▸ **What the task asks**
Everything in the listing below must be set down again exactly, apart from the pictures.

▸ **Input**
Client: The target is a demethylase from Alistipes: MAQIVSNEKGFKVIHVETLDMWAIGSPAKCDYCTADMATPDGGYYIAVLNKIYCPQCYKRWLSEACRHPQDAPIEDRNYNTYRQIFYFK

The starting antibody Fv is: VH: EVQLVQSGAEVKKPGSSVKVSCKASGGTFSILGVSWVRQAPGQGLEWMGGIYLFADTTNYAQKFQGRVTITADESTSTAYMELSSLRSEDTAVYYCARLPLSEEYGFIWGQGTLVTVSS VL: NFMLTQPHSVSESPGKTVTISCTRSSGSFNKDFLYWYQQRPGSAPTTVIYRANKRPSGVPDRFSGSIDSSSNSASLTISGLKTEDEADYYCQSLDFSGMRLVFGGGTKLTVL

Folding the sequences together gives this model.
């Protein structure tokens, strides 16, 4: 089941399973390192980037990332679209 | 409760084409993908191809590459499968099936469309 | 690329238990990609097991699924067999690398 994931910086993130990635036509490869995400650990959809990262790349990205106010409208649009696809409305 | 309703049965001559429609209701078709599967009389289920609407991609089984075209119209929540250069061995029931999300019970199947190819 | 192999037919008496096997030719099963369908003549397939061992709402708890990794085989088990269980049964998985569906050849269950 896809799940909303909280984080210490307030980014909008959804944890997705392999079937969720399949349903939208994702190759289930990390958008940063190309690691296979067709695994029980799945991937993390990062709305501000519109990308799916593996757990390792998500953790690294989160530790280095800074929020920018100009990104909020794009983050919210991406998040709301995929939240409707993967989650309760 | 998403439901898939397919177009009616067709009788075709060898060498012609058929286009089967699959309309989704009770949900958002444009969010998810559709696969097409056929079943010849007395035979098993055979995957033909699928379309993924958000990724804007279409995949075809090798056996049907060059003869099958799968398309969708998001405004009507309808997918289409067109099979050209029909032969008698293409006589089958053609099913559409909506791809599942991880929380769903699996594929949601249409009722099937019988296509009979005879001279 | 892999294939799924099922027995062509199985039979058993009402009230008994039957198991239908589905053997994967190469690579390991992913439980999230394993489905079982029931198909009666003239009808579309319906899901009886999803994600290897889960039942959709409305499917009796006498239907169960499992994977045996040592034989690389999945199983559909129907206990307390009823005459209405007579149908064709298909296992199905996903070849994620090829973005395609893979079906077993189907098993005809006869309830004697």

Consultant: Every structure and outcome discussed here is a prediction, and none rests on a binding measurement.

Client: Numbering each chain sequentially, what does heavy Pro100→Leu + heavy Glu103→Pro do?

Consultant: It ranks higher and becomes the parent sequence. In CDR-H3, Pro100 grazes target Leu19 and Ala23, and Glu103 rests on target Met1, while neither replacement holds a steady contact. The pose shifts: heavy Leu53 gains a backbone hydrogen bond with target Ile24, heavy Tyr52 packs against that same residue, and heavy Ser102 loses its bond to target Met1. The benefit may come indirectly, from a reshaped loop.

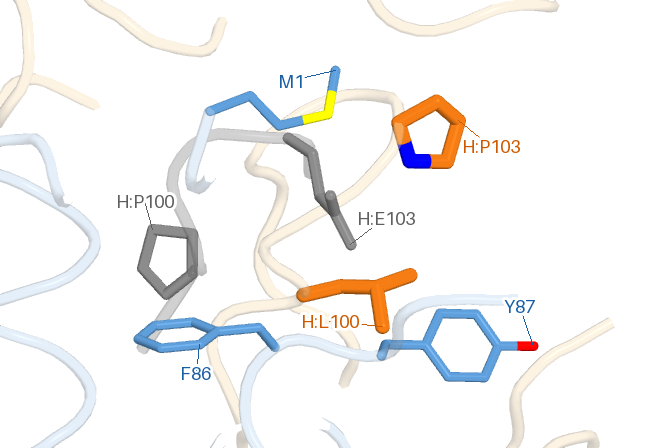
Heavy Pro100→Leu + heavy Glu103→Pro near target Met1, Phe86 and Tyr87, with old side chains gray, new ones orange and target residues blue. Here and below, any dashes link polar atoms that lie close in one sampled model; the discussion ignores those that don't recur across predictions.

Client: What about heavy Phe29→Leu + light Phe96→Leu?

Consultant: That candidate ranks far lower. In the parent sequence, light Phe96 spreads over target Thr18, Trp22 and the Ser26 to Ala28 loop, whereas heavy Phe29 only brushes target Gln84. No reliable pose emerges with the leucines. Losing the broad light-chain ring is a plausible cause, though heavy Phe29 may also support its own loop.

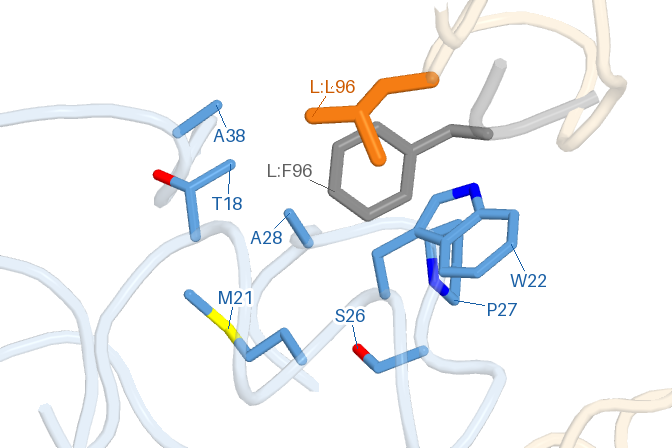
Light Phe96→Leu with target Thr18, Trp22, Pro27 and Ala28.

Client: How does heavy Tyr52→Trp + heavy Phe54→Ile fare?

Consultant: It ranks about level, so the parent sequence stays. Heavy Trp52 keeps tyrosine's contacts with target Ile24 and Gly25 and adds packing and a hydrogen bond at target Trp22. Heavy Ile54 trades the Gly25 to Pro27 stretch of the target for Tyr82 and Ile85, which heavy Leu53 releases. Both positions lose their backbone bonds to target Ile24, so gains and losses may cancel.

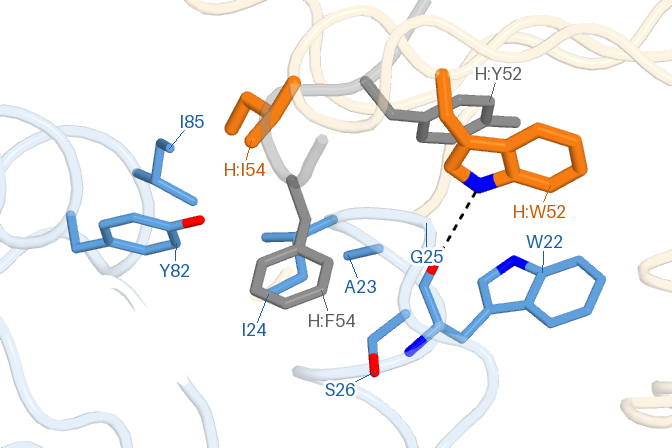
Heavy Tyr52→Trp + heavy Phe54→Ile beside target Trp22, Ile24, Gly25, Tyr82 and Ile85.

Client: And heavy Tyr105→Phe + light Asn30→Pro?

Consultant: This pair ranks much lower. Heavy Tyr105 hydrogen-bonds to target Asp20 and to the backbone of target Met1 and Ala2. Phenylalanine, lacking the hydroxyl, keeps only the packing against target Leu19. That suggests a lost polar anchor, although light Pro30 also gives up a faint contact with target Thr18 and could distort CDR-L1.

▸ **Task response**
Client: The target is a demethylase from Alistipes: MAQIVSNEKGFKVIHVETLDMWAIGSPAKCDYCTADMATPDGGYYIAVLNKIYCPQCYKRWLSEACRHPQDAPIEDRNYNTYRQIFYFK

The starting antibody Fv is: VH: EVQLVQSGAEVKKPGSSVKVSCKASGGTFSILGVSWVRQAPGQGLEWMGGIYLFADTTNYAQKFQGRVTITADESTSTAYMELSSLRSEDTAVYYCARLPLSEEYGFIWGQGTLVTVSS VL: NFMLTQPHSVSESPGKTVTISCTRSSGSFNKDFLYWYQQRPGSAPTTVIYRANKRPSGVPDRFSGSIDSSSNSASLTISGLKTEDEADYYCQSLDFSGMRLVFGGGTKLTVL

Folding the sequences together gives this model.
């Protein structure tokens, strides 16, 4: 089941399973390192980037990332679209 | 409760084409993908191809590459499968099936469309 | 690329238990990609097991699924067999690398 994931910086993130990635036509490869995400650990959809990262790349990205106010409208649009696809409305 | 309703049965001559429609209701078709599967009389289920609407991609089984075209119209929540250069061995029931999300019970199947190819 | 192999037919008496096997030719099963369908003549397939061992709402708890990794085989088990269980049964998985569906050849269950 896809799940909303909280984080210490307030980014909008959804944890997705392999079937969720399949349903939208994702190759289930990390958008940063190309690691296979067709695994029980799945991937993390990062709305501000519109990308799916593996757990390792998500953790690294989160530790280095800074929020920018100009990104909020794009983050919210991406998040709301995929939240409707993967989650309760 | 998403439901898939397919177009009616067709009788075709060898060498012609058929286009089967699959309309989704009770949900958002444009969010998810559709696969097409056929079943010849007395035979098993055979995957033909699928379309993924958000990724804007279409995949075809090798056996049907060059003869099958799968398309969708998001405004009507309808997918289409067109099979050209029909032969008698293409006589089958053609099913559409909506791809599942991880929380769903699996594929949601249409009722099937019988296509009979005879001279 | 892999294939799924099922027995062509199985039979058993009402009230008994039957198991239908589905053997994967190469690579390991992913439980999230394993489905079982029931198909009666003239009808579309319906899901009886999803994600290897889960039942959709409305499917009796006498239907169960499992994977045996040592034989690389999945199983559909129907206990307390009823005459209405007579149908064709298909296992199905996903070849994620090829973005395609893979079906077993189907098993005809006869309830004697």

Consultant: Every structure and outcome discussed here is a prediction, and none rests on a binding measurement.

Client: Numbering each chain sequentially, what does heavy Pro100→Leu + heavy Glu103→Pro do?

Consultant: It ranks higher and becomes the parent sequence. In CDR-H3, Pro100 grazes target Leu19 and Ala23, and Glu103 rests on target Met1, while neither replacement holds a steady contact. The pose shifts: heavy Leu53 gains a backbone hydrogen bond with target Ile24, heavy Tyr52 packs against that same residue, and heavy Ser102 loses its bond to target Met1. The benefit may come indirectly, from a reshaped loop.

Heavy Pro100→Leu + heavy Glu103→Pro near target Met1, Phe86 and Tyr87, with old side chains gray, new ones orange and target residues blue. Here and below, any dashes link polar atoms that lie close in one sampled model; the discussion ignores those that don't recur across predictions.

Client: What about heavy Phe29→Leu + light Phe96→Leu?

Consultant: That candidate ranks far lower. In the parent sequence, light Phe96 spreads over target Thr18, Trp22 and the Ser26 to Ala28 loop, whereas heavy Phe29 only brushes target Gln84. No reliable pose emerges with the leucines. Losing the broad light-chain ring is a plausible cause, though heavy Phe29 may also support its own loop.

Light Phe96→Leu with target Thr18, Trp22, Pro27 and Ala28.

Client: How does heavy Tyr52→Trp + heavy Phe54→Ile fare?

Consultant: It ranks about level, so the parent sequence stays. Heavy Trp52 keeps tyrosine's contacts with target Ile24 and Gly25 and adds packing and a hydrogen bond at target Trp22. Heavy Ile54 trades the Gly25 to Pro27 stretch of the target for Tyr82 and Ile85, which heavy Leu53 releases. Both positions lose their backbone bonds to target Ile24, so gains and losses may cancel.

Heavy Tyr52→Trp + heavy Phe54→Ile beside target Trp22, Ile24, Gly25, Tyr82 and Ile85.

Client: And heavy Tyr105→Phe + light Asn30→Pro?

Consultant: This pair ranks much lower. Heavy Tyr105 hydrogen-bonds to target Asp20 and to the backbone of target Met1 and Ala2. Phenylalanine, lacking the hydroxyl, keeps only the packing against target Leu19. That suggests a lost polar anchor, although light Pro30 also gives up a faint contact with target Thr18 and could distort CDR-L1.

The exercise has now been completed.